Discussion
Our patient had Basedow’s disease and presented with the rare chief complaint of myalgia. Musculoskeletal symptoms and signs are common in patients with thyroid dysfunction, as the skeletal muscle is a major target of thyroid hormones. 4 Although hypothyroidism is a thyroid function abnormality associated with myalgia, hyperthyroidism is mainly associated with myopathy, such as muscle weakness and wasting. Symptoms of myopathy primarily involve the proximal muscles and rarely the pectoralis major muscle.5 Hyperthyroid myopathy usually resolves after recovery from hyperthyroidism. In the present case, the findings were atypical because there was no muscle weakness, no muscular symptoms, and myalgia was not localised to the muscles. Since myalgia in cases such as the presented one is rare, careful consideration of the complications of concomitant disease is needed, followed by a detailed medical interview, review of the system, and systemic physical examination.

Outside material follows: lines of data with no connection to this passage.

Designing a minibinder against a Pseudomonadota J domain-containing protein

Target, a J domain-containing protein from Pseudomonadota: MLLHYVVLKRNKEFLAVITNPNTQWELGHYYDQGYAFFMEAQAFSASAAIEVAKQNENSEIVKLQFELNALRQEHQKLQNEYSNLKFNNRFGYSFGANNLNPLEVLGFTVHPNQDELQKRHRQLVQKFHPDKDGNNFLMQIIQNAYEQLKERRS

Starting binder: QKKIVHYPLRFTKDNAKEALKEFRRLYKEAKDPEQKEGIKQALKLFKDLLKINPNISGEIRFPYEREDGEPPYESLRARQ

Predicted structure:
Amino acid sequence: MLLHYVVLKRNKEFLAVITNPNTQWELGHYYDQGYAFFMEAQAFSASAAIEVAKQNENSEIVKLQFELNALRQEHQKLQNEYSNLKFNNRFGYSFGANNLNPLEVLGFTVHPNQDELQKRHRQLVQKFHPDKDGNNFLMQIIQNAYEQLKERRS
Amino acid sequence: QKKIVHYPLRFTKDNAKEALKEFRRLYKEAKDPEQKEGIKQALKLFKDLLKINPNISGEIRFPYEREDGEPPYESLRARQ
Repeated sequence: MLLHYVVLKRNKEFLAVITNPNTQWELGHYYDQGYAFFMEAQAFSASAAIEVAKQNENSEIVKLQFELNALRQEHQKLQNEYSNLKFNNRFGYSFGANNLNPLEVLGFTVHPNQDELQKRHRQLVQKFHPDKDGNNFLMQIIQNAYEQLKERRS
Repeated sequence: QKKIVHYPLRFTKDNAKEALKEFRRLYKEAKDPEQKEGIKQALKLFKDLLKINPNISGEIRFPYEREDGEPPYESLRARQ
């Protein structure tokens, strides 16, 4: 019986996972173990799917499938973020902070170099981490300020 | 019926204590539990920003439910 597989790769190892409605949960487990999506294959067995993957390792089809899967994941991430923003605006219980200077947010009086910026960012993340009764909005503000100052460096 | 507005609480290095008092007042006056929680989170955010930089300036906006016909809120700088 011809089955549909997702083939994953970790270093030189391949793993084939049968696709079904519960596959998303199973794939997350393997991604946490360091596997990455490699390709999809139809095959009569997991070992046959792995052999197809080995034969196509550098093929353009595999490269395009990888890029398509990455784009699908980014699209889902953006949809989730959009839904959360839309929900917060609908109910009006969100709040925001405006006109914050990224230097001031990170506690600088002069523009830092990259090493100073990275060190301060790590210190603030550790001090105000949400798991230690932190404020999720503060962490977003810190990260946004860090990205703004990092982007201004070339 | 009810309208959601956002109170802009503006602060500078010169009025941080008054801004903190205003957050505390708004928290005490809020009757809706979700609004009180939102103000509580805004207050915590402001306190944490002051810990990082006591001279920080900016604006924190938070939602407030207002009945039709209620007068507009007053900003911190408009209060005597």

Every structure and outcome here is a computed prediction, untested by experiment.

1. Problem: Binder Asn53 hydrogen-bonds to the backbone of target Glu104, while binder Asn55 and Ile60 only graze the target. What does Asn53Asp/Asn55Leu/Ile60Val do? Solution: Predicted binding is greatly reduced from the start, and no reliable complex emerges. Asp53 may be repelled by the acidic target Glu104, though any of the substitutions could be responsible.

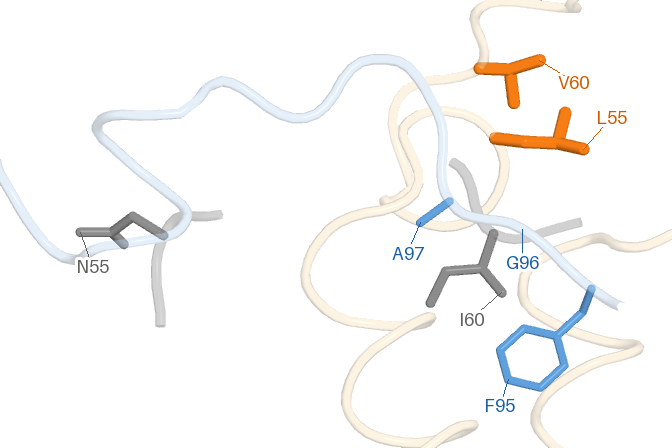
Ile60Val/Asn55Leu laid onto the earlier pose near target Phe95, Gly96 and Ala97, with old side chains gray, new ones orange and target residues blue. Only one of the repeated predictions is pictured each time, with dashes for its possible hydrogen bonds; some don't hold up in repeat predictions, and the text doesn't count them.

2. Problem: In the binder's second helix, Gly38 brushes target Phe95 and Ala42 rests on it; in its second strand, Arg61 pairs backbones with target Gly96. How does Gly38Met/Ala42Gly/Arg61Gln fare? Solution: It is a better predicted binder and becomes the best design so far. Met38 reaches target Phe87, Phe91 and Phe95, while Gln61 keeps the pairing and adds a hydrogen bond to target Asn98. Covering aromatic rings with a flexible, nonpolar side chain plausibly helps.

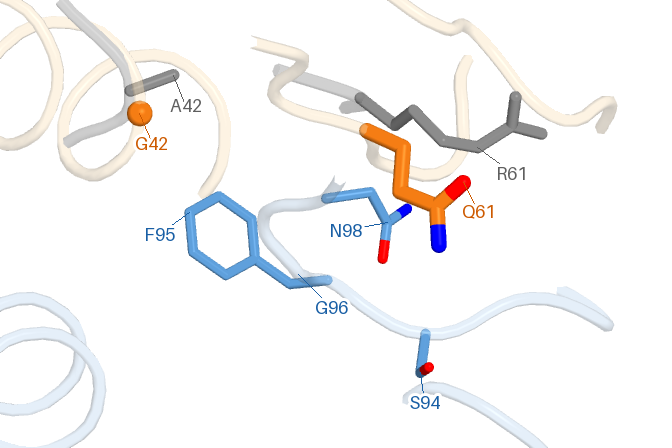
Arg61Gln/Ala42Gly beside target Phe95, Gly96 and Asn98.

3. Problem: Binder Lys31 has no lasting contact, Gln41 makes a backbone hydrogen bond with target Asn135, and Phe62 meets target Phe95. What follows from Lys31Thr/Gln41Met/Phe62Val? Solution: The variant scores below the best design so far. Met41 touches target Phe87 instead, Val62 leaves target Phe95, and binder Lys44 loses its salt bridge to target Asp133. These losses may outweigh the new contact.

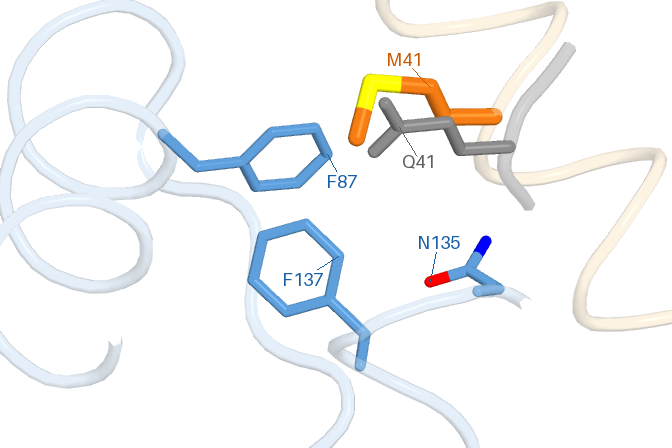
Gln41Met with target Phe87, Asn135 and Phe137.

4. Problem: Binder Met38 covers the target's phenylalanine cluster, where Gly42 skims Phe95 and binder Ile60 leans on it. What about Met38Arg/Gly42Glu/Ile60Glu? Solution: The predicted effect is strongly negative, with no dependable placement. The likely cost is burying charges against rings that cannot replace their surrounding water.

In recent years, cases of myalgia and elevated creatine kinase levels during the treatment of hyperthyroidism have been presented, and the side effects of anti-thyroid drugs and relative hypothyroidism have been proposed as explanations for these muscle symptoms. 5However, the presented case is not consistent with relative hypothyroidism because myalgia was present before treatment. Because T4 abnormalities cause abnormal glycogen degradation, abnormal mitochondrial oxidative metabolism, and abnormal triglyceride turnover, which impair muscle function,6 it is usually seen in hypothyroidism, but may be affected in hyperthyroidism as well. Muscle symptoms caused by Basedow’s disease require attention as they could be complications of other autoimmune diseases. Basedow’s disease is rarely associated with other autoimmune diseases, especially polymyositis and myasthenia gravis. 7, 8 Further, the absence of other features of muscle fatigue and myasthenia gravis in the present case ruled out other autoimmune diseases. Similarly, periodic limb paralysis is a rare and life-threatening complication of Basedow’s disease.9 It is characterised by recurrent episodes of transient, flaccid muscle paralysis and affects the proximal muscles more severely than distal muscles. The clinical course of the presented case and normal serum potassium levels were inconsistent with periodic quadriplegia. Furthermore, vitamin D deficiency can be an aetiological factor for non-specific musculoskeletal pain. 10However, this possibility was ruled out because there was no evidence of vitamin D deficiency in the present case. As in previous reports,11 the improvement in myalgia as well as the simultaneous recovery of hyperthyroidism strongly suggests that hyperthyroidism was the cause of the myalgia. To the best of our knowledge, this is a very rare symptom of Basedow’s disease and has only been reported in two previous cases. 9
In conclusion, we report on a patient with Basedow’s disease who presented with the chief complaint of myalgia, which is a rare symptom. In patients with Basedow’s disease who complain of muscular symptoms, it is important to consider the disease mechanism as well as the presence of other concomitant diseases; thyrotoxicosis could be a differential diagnosis in such patients who present with myalgia.
Informed consent: We obtained informed consent from the patient for publication of this case report.
Data accessibility: The datasets used and/or analyzed during the current study are available from the corresponding author on reasonable request.
Acknowledgments: None. This study did not receive any funding.
Funding: None. This study did not receive any funding.
An ethics statement: We have obtained informed consent from the patient for publication of this case report.
Conflict of Interest : None. We had no Conflict of Interest.